My failures to beat Johnson in the leadership contest, and to prevent him, as the prime minister, from leading a hard Brexit and the rightward lurch of the Conservative Party, were the most painful of my life. After losing the leadership race, I spent 11 days in a silent retreat, during which my chagrin at Johnson seemed to translate into an intense pain in my left knee.
Johnson got his comeuppance when, deserted by cabinet colleagues, he was forced to resign in July 2022. But he left his brand of right-wing populism deeply embedded in the party.
It has taken me a long time to acknowledge how and why my center-right tradition failed. But I am beginning to grasp how the Tory Party I signed up to spent too much time making technocratic arguments about policy, which offered no emotional connection for voters. The political class to which I belonged upheld a system that distanced us from a proper sense of shame at how bad things in our country had become.
Politicians like me were slow to acknowledge our past mistakes: how market orthodoxies and globalization had led to stagnant incomes, inequality, and lost industries; how the fantasies of nation-building in Iraq and Afghanistan were brutally exposed; and how the rise of China undermined our complacent assumptions about prosperity, democracy, and global security. These were the failures that populism exploited, and we could not defeat populism by defending the system that created it.

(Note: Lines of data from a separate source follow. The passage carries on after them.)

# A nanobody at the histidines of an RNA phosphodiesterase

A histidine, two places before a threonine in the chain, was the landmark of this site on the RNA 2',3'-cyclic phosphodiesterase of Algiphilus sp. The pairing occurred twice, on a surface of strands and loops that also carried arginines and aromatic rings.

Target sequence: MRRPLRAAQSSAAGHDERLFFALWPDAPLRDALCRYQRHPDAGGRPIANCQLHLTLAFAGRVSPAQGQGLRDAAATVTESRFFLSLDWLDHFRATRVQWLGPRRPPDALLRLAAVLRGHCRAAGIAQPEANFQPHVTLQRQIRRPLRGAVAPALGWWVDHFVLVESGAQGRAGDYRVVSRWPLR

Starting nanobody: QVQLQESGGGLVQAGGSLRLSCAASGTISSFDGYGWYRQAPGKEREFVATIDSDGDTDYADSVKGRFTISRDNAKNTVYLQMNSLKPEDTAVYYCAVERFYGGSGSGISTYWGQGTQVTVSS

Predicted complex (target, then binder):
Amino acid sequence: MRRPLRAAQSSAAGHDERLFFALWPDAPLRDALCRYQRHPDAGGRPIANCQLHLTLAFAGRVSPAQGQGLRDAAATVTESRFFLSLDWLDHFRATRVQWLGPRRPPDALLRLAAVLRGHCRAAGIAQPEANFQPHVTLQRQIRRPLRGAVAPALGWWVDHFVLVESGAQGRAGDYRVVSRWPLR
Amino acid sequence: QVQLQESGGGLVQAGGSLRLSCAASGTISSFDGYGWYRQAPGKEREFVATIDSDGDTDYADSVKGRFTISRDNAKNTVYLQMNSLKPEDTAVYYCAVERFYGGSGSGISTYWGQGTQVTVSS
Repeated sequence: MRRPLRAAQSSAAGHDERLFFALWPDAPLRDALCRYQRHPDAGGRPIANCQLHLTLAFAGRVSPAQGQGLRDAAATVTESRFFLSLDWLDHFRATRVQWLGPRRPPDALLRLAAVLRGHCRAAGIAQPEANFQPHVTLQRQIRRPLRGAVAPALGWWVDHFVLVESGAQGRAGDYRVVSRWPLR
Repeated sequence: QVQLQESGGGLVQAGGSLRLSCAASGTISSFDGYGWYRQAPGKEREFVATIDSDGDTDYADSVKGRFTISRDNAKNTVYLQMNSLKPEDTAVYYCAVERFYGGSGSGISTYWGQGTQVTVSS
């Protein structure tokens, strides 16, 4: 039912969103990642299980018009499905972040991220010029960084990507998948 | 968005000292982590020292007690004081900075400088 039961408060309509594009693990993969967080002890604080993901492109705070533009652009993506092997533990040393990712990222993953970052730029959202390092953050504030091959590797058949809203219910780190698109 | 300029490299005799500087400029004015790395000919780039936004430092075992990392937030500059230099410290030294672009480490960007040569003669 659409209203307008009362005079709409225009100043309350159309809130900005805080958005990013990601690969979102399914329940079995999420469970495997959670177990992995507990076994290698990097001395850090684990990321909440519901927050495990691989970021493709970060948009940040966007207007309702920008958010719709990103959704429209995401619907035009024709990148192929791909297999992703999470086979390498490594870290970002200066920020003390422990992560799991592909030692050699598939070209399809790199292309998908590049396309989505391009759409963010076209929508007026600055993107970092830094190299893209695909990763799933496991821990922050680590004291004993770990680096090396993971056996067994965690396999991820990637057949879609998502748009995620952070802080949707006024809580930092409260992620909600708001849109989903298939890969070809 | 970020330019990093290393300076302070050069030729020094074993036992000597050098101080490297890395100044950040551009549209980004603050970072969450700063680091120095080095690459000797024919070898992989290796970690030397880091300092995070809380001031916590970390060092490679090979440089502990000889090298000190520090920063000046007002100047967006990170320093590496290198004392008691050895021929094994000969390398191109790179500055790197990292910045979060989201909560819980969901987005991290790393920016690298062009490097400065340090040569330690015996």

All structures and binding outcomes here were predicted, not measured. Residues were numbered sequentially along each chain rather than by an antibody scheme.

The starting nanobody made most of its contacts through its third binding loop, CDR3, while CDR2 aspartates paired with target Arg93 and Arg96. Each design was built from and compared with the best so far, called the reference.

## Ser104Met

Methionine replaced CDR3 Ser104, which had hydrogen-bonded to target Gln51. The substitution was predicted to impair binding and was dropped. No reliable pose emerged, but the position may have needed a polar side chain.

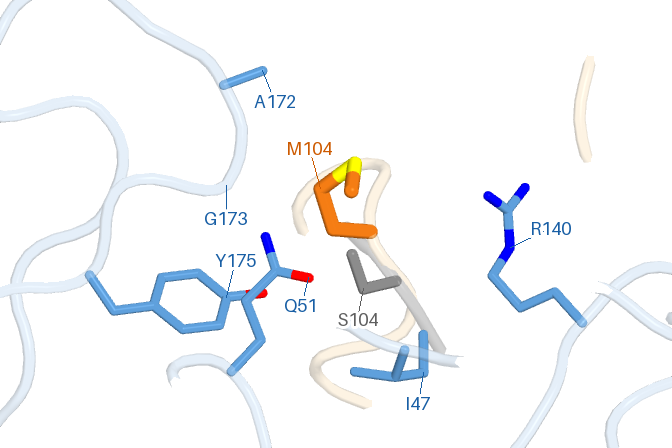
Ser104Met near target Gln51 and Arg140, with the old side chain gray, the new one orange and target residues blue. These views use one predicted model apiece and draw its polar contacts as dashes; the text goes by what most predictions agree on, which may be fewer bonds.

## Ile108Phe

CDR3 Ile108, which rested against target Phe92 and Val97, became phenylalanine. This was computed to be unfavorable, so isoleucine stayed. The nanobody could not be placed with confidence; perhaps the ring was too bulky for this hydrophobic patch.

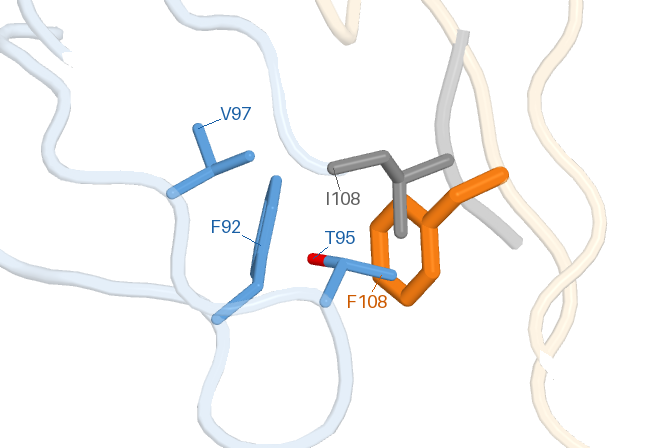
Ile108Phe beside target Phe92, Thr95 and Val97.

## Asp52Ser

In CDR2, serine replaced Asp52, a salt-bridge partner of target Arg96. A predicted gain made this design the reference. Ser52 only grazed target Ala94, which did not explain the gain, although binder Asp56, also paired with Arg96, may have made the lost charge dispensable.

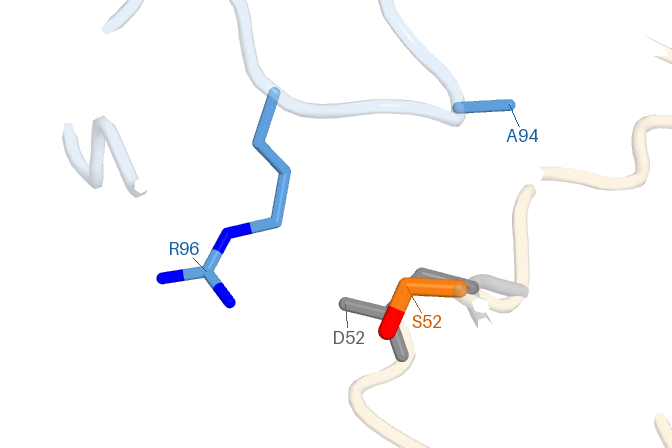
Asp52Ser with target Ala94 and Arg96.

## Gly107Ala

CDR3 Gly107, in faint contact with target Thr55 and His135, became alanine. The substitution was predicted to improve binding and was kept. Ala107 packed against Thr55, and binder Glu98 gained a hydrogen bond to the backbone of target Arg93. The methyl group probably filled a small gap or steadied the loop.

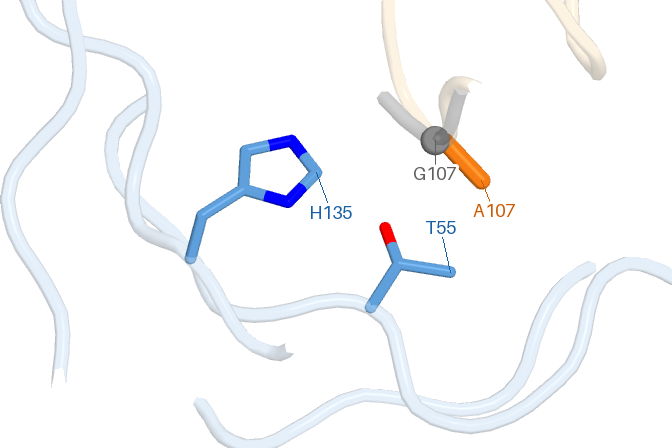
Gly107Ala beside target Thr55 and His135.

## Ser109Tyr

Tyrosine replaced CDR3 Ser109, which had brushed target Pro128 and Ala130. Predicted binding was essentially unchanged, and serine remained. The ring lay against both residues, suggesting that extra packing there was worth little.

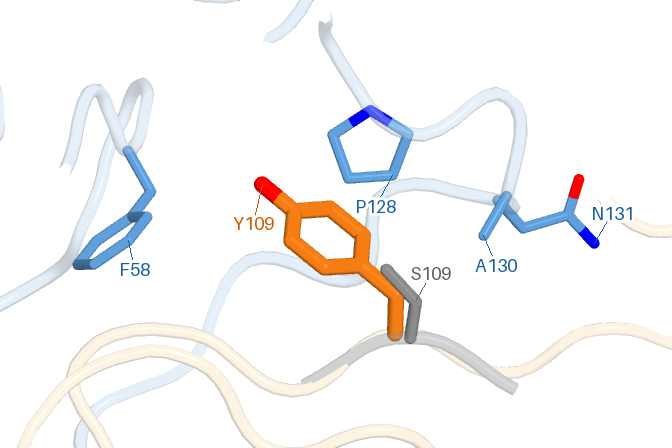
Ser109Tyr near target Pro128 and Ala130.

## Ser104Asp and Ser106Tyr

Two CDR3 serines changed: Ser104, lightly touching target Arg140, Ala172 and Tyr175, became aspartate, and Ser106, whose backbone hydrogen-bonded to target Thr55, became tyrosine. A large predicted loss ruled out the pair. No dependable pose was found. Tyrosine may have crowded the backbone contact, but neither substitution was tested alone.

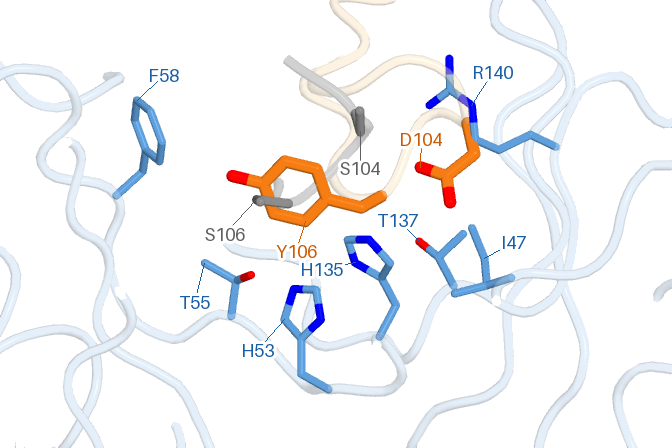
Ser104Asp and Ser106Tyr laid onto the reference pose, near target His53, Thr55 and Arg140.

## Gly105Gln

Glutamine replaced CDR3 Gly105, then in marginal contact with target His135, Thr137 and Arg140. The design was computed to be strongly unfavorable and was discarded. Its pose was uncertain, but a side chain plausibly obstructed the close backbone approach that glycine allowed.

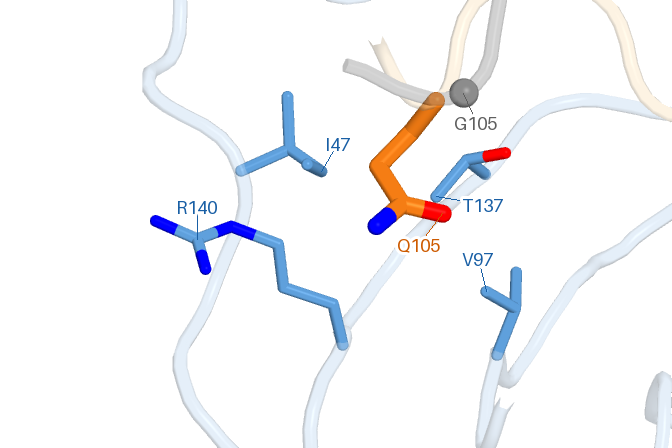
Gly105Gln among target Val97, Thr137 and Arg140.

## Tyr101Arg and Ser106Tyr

We need to reject the old ideas and develop new ones: trade and industrial policies that evaluate investments for more than simply financial returns, and that consider their consequences for the environment and social justice; climate-change policies that do not hit the poorest hardest; economic policies that deliver results for the middle class without reducing foreign policy to domestic self-interest. And we need to convince a polarized world not with sermons but with political deftness, emotional connection, an inspiring moral vision, and a bit more ease and humor.
It’s taken me a long time to get to this realization. Many are the false steps before the glimmers of progress in learning how not to be a politician.